Clean cultivation of the orchard would be desirable if the sole aim were the destruction of the leaf spot fungus, but that is often not practical because of the cost, the shortage of labor, and the desirability of maintaining some sort of trashy soil cover in the orchard. A considerable reduction in the population of the fungus can be obtained merely by disking both ways along the tree rows in the orchard.
Good results have been obtained in reducing the production of ascospores in the old leaves on the ground by means of fungicidal ground sprays. The most common spray material used for the purpose has been the sodium salt of dinitro-o-cresol, sold under the trade names of Elgetol and Krenite and used at one-half gallon of the paste to 100 gallons of spray and applied at the rate of about 500 gallons the acre. The mixture seems to have special merit in orchards where cultivation is not feasible, but it has not been generally accepted in commercial practice. The objections to it are usually the extra cash outlay required, the shortage of labor, and inability to reduce safely the number of summer sprays in districts where neighboring growers allow the fungus to overwinter undisturbed.
THE DIFFERENCE in sensitivity of the tree and the leaf spot fungus to the action of chemicals often permits a high degree of control with sprays applied to the tree. Such sprays are now the principal means of control in commercial orchards and nurseries.

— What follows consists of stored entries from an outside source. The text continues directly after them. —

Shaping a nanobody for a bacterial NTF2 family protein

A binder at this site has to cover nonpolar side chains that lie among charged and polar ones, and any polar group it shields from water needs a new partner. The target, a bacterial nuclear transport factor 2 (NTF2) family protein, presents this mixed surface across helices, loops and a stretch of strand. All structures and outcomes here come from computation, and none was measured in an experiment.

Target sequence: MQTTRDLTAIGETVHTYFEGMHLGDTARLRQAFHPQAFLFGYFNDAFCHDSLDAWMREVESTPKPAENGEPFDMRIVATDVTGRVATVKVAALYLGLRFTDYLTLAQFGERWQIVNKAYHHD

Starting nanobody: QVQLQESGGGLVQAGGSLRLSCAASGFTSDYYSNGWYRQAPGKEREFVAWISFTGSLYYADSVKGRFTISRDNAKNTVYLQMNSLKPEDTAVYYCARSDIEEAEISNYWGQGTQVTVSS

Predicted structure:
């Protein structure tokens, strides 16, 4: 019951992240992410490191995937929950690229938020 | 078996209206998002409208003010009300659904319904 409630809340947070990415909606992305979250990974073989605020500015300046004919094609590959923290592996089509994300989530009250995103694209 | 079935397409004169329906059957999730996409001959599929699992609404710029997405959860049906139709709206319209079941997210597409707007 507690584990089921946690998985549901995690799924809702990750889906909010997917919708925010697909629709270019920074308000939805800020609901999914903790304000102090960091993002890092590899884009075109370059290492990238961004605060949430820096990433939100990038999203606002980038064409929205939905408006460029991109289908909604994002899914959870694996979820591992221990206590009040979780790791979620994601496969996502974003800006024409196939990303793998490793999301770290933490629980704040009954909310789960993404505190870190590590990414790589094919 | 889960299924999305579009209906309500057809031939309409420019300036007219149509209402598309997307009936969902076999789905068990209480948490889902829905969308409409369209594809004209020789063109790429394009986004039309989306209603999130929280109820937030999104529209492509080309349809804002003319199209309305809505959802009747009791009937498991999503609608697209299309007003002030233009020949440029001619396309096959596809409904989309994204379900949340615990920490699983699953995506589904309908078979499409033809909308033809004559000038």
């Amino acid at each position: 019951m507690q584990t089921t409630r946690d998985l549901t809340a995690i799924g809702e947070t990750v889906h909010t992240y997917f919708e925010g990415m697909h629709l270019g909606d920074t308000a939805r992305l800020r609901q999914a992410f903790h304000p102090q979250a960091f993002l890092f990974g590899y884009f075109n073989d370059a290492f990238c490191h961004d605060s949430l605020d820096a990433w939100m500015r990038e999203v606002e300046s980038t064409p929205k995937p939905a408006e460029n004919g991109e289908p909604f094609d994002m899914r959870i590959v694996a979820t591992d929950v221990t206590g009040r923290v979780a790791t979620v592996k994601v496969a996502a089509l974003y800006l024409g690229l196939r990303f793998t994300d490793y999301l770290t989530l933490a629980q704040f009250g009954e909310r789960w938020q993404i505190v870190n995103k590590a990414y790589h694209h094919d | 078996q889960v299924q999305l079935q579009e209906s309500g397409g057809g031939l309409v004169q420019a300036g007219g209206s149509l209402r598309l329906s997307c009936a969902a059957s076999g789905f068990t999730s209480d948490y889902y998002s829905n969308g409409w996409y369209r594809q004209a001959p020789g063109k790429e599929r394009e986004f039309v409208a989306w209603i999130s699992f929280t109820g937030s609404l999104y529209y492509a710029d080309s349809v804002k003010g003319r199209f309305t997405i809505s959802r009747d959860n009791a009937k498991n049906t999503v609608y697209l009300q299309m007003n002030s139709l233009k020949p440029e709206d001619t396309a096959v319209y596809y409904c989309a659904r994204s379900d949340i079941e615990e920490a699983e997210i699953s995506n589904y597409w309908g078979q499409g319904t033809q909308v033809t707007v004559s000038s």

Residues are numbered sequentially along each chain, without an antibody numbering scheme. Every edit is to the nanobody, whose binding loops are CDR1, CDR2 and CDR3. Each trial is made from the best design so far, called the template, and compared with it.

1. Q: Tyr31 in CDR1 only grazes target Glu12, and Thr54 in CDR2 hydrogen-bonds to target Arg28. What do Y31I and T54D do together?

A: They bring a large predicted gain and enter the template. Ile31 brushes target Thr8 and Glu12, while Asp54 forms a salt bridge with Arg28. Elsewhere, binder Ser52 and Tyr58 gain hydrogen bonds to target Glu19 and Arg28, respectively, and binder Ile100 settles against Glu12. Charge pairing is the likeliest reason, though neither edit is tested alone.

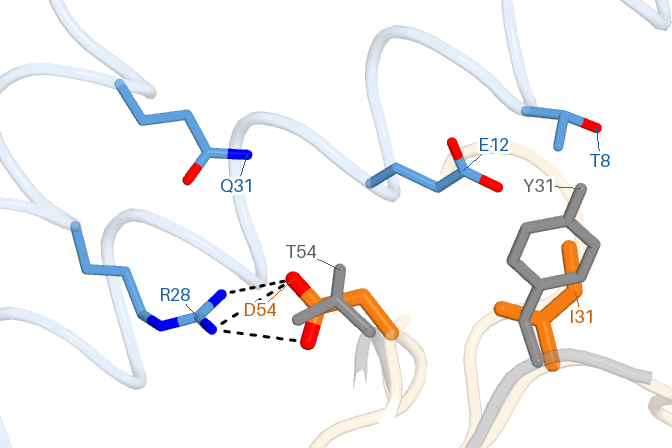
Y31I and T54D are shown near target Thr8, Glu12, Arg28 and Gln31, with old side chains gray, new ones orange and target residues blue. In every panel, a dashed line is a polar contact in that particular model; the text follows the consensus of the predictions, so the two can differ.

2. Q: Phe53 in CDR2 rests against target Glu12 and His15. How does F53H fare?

The time when the first fungicidal spray is needed depends on the presence of leaves large enough to be susceptible, the presence of mature ascospores of the fungus, the presence of moisture for a sufficient length of time to permit infection, and a temperature at which the fungus will grow.
All those conditions normally are met about the time the flower petals fall, and most spray schedules call for the first application then. That has been satisfactory when the population of the fungus is at a reasonable level and the ascospore-induced infections are few. At times, however, the petals are slow in falling and leaf growth is rapid during late bloom. Such a situation, coupled with a high population of the fungus and wet weather near petal fall, may permit many infections. The application of a spray just as the first flowers opened on sour cherry in Pennsylvania in 1947 reduced the percentage of infected leaves 3 weeks later to 1.9, compared to 24.5 with sprays started at petal fall and 92.7 on trees not sprayed at all.
Contrary situations do occur. Few or no infections may occur until a month or more after petal fall, perhaps because of a scarcity of the fungus.
Following the fungicidal spray at petal fall, additional sprays are applied as needed. On sour cherry that normally means a second spray about 10 days after the first, two sprays in June, and the last just after the fruit is picked in July. More sprays timed at closer intervals and applied before the long rain periods during the season are often needed on rapidly growing nursery trees, on orchard trees growing in areas with a long growing season, and in places where an attempt is to be made to control a high population of the fungus without the use of a copper fungicide. A combination of all these factors has led to the general use of eight or nine sprays each season in south central Pennsylvania.